沐轻蔓转身回到了房间,看着桌案上的那封信,静静地躺在那里,她走过去,拿起来,紧紧的握在了手里。
她想过公玉瑾归会不愿意,可没想到公玉瑾归根本就不加考虑,但是如今这个局势,除了缇娜的云南军不与朝廷作对,他们还能相信谁呢?
沐轻蔓勾了勾唇角,目光清冷,似乎有些眩晕,她扶住了桌案,觉得胸口有些沉闷。
她深吸了一口气,端着茶一饮而尽,胸口才微微的舒缓了一些。
为了大局,为了七皇子,公玉瑾归一定会同意的。
沐轻蔓目光坚定,当初她写信给缇娜,上面写上了缘由,让她写一封强制的信,让她去云南为质,不仅仅是为了缇娜着想,她想躲开他,躲开那个看不透全是秘密的人。

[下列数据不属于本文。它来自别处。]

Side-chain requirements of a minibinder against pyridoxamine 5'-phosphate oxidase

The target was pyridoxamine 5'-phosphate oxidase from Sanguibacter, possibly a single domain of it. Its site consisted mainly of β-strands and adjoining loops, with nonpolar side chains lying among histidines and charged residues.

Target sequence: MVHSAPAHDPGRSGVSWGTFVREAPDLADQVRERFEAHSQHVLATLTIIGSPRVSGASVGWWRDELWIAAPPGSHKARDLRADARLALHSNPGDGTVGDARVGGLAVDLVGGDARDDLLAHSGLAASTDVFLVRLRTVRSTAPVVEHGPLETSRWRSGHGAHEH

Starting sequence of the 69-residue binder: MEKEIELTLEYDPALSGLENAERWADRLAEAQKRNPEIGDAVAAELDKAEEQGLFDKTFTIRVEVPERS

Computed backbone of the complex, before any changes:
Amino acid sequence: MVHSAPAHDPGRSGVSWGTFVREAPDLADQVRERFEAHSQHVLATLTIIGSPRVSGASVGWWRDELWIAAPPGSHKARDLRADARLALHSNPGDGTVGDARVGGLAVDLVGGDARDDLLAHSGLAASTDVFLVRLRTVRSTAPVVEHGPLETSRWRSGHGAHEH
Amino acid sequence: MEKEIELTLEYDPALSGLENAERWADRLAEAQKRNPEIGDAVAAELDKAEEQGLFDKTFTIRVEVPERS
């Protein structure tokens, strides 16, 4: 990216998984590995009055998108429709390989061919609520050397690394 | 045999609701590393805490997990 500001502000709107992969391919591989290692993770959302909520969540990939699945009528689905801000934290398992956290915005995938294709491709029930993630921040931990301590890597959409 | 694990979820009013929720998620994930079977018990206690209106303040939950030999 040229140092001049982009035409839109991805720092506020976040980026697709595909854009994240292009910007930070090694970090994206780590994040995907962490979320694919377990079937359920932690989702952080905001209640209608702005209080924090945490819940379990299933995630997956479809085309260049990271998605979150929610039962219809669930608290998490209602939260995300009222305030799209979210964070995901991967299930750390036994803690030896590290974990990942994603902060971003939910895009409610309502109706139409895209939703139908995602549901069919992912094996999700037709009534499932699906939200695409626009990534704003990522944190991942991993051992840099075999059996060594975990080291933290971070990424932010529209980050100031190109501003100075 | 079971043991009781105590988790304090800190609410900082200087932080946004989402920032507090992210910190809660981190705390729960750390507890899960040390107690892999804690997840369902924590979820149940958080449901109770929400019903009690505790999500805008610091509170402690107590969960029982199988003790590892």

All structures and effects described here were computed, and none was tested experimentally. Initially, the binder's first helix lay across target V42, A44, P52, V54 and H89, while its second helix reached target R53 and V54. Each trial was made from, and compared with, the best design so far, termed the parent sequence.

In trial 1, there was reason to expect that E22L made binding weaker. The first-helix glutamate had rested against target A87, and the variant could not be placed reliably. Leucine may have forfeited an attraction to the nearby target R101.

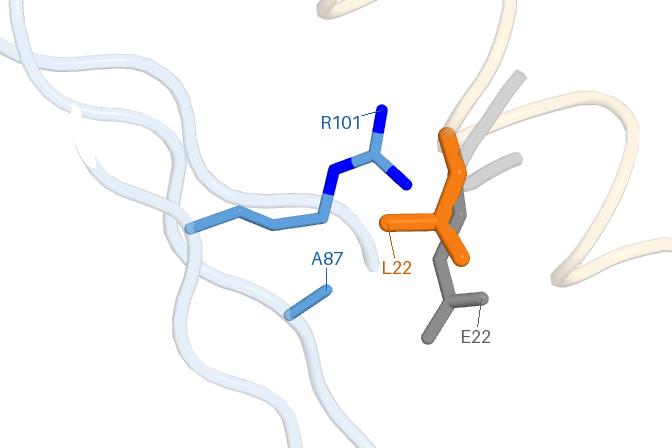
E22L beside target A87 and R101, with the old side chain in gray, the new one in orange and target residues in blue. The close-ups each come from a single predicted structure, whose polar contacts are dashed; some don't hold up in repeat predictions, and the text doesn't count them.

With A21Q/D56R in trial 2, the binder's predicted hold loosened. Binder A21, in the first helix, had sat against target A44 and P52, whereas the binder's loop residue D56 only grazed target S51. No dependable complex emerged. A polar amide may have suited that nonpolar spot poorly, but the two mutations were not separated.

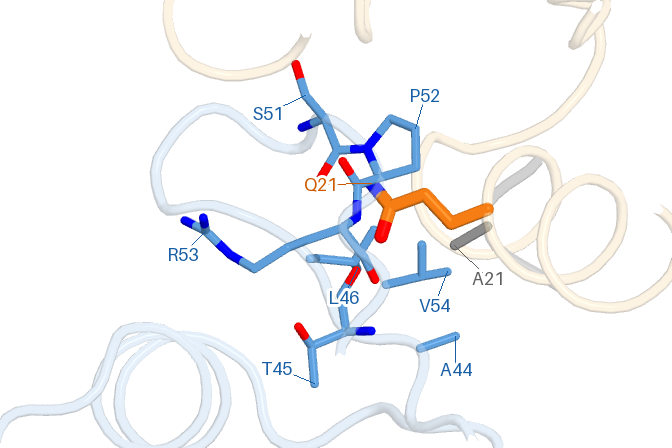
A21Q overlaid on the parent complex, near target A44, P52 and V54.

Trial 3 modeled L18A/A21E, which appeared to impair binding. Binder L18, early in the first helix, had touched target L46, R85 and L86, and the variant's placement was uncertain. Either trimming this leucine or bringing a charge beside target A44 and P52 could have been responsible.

她觉得很可笑,当初那么一心一意的想要追随的人,却是一环接一环的的秘密瞒着你,沐轻蔓再宽容,也不会时时刻刻的去谅解。
她想起当初在七皇子府门前的一幕,就觉得异常的可笑。
明明公玉瑾归和七皇子心照不宣,他们两个或许早就有了同盟的约定,却一样瞒着所有人,包括自己,而在自己说完了那番话的时候,公玉瑾归依然没有提起。
为什么?
七皇子是他的手足兄弟,她在他的心里,只是一个外人吗?
他们看她不是看一个自作聪明的笑话吗?
连枕边人都要瞒着的秘密,她忽然觉得彻骨生寒。
——
到了晚上,七皇子问事情怎么样了,公玉瑾归摇了摇头,什么都没说,七皇子也没有问下去了。

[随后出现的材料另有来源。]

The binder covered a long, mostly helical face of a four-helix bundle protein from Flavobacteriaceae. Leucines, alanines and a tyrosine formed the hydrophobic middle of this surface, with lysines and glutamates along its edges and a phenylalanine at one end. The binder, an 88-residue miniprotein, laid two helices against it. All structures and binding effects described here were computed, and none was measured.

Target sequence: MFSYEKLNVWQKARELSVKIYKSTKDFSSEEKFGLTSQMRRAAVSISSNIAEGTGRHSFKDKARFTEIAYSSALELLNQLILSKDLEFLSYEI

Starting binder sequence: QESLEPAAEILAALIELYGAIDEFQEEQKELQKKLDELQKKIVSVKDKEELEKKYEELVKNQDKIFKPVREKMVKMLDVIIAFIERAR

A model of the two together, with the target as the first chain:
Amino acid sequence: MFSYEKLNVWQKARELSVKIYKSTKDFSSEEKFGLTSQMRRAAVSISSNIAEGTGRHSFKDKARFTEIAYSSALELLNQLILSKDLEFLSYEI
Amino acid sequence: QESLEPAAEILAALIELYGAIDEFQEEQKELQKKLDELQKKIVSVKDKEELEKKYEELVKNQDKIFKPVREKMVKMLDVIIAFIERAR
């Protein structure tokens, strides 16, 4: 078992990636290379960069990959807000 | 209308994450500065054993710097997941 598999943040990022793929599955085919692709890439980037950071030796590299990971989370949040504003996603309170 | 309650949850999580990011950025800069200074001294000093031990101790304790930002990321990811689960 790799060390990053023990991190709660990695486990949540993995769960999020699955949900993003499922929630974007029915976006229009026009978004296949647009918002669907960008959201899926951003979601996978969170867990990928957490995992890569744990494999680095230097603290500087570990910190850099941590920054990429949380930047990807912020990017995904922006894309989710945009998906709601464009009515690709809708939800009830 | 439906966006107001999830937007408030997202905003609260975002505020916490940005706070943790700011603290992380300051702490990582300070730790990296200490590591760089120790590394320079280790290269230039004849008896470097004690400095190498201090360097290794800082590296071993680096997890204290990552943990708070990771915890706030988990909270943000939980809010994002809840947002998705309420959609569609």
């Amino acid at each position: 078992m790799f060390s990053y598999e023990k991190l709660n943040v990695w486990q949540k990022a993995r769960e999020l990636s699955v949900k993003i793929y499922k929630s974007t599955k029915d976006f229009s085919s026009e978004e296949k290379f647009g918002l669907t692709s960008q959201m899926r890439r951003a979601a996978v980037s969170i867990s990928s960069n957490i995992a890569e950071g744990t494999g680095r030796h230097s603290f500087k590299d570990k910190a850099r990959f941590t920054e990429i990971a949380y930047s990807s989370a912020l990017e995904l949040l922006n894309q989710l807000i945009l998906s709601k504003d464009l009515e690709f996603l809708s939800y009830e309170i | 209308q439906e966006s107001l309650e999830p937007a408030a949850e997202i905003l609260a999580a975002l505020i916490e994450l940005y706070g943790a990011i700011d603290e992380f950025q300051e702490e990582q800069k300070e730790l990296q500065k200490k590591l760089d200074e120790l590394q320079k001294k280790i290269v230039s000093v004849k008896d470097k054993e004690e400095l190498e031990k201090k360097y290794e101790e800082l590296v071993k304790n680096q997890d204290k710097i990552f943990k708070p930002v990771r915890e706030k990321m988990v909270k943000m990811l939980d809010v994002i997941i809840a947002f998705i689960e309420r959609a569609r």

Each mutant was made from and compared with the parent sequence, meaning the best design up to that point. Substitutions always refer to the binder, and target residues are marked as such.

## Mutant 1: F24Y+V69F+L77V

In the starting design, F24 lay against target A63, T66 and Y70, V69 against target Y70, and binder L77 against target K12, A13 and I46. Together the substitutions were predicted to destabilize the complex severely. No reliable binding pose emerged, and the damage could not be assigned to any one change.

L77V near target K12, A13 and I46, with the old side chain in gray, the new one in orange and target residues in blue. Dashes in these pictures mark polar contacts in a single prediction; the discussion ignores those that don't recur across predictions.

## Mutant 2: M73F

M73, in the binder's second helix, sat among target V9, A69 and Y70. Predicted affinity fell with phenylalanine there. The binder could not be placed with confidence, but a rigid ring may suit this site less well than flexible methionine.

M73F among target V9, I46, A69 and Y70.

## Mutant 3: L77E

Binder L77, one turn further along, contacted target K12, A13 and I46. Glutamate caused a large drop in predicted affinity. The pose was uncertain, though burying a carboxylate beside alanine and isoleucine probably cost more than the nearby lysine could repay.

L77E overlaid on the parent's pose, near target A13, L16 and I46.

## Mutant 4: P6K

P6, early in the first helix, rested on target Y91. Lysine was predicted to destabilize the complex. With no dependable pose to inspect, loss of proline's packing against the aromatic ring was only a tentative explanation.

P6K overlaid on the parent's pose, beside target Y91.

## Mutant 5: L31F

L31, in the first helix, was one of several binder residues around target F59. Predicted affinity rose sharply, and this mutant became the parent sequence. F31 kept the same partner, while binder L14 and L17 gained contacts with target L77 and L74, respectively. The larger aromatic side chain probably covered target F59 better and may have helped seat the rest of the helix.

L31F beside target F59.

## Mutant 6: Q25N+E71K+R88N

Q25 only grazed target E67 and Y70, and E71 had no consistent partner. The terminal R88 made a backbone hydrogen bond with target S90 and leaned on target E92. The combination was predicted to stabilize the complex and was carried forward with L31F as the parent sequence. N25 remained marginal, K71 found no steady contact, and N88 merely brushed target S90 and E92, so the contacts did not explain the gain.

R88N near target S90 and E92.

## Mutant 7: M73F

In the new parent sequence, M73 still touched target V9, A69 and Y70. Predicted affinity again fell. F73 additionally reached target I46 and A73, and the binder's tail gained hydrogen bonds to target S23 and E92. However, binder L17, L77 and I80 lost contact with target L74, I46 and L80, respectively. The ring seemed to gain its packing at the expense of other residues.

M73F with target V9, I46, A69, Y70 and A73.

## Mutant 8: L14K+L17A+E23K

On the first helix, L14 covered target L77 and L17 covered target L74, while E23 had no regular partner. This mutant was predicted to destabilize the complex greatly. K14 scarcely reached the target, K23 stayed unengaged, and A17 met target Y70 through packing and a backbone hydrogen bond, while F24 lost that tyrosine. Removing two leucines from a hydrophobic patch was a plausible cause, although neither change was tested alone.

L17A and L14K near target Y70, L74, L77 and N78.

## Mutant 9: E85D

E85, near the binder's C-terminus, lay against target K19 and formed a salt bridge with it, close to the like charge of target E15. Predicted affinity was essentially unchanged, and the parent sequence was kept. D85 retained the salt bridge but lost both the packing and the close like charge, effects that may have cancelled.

太子的大军跟七皇子的大军对峙着,原本能拖几天,可是不想,太子突然出其不意,从西北方向攻打京城,这一打,可就彻底的激发了双方的制衡点。
天平一下子倾斜了,太子也知拖延下去没有好处,自然要速战速决。
京城城门还在关着,太子派了一队百十来人的队伍,在他们的眼皮子低下偷偷去了京城的后面,绕着一圈,开始攻打京城。
战火一时起,纷争不断,太子跟四皇子不一样,什么都不管,淮南百十个人一进到京城,就是为了扰乱民心的,他们烧杀抢掠,祸害百姓,在皇宫的门口骑马示威。
而皇帝杀了太子派去劝降的那些人,又如何?
太子派去的人,原本就是死士,这根本就对他起不了任何震慑作用。
京城所受战火,令百姓苦不堪言,更是死了不少人。
七皇子等人都专注于保护城外的城墙和皇宫,只派了很少的人去巡视百姓,京城四周防守有些松懈,所以给了他们可乘之机。
而那些百姓明明躲在屋子里好好的,却突然突遭横祸,怎么能不怨声载道?
在皇城底下遇上这样的事,就是在活生生的打着皇帝的脸。
太子反心已定,皇帝怒不可遏,立即招来大臣商议,连久病在家的沐晋严都被传唤过去了。
现在这个时局,沐晋严的身份敏感,毕竟还有沐轻玥的事情在先,可是面对皇帝的怒意,他躲无可躲。
太子的反心,没有顾虑到任何人,沐轻玥死了,他毫无动静,如今还敢来挑衅,说明他什么都不在乎了。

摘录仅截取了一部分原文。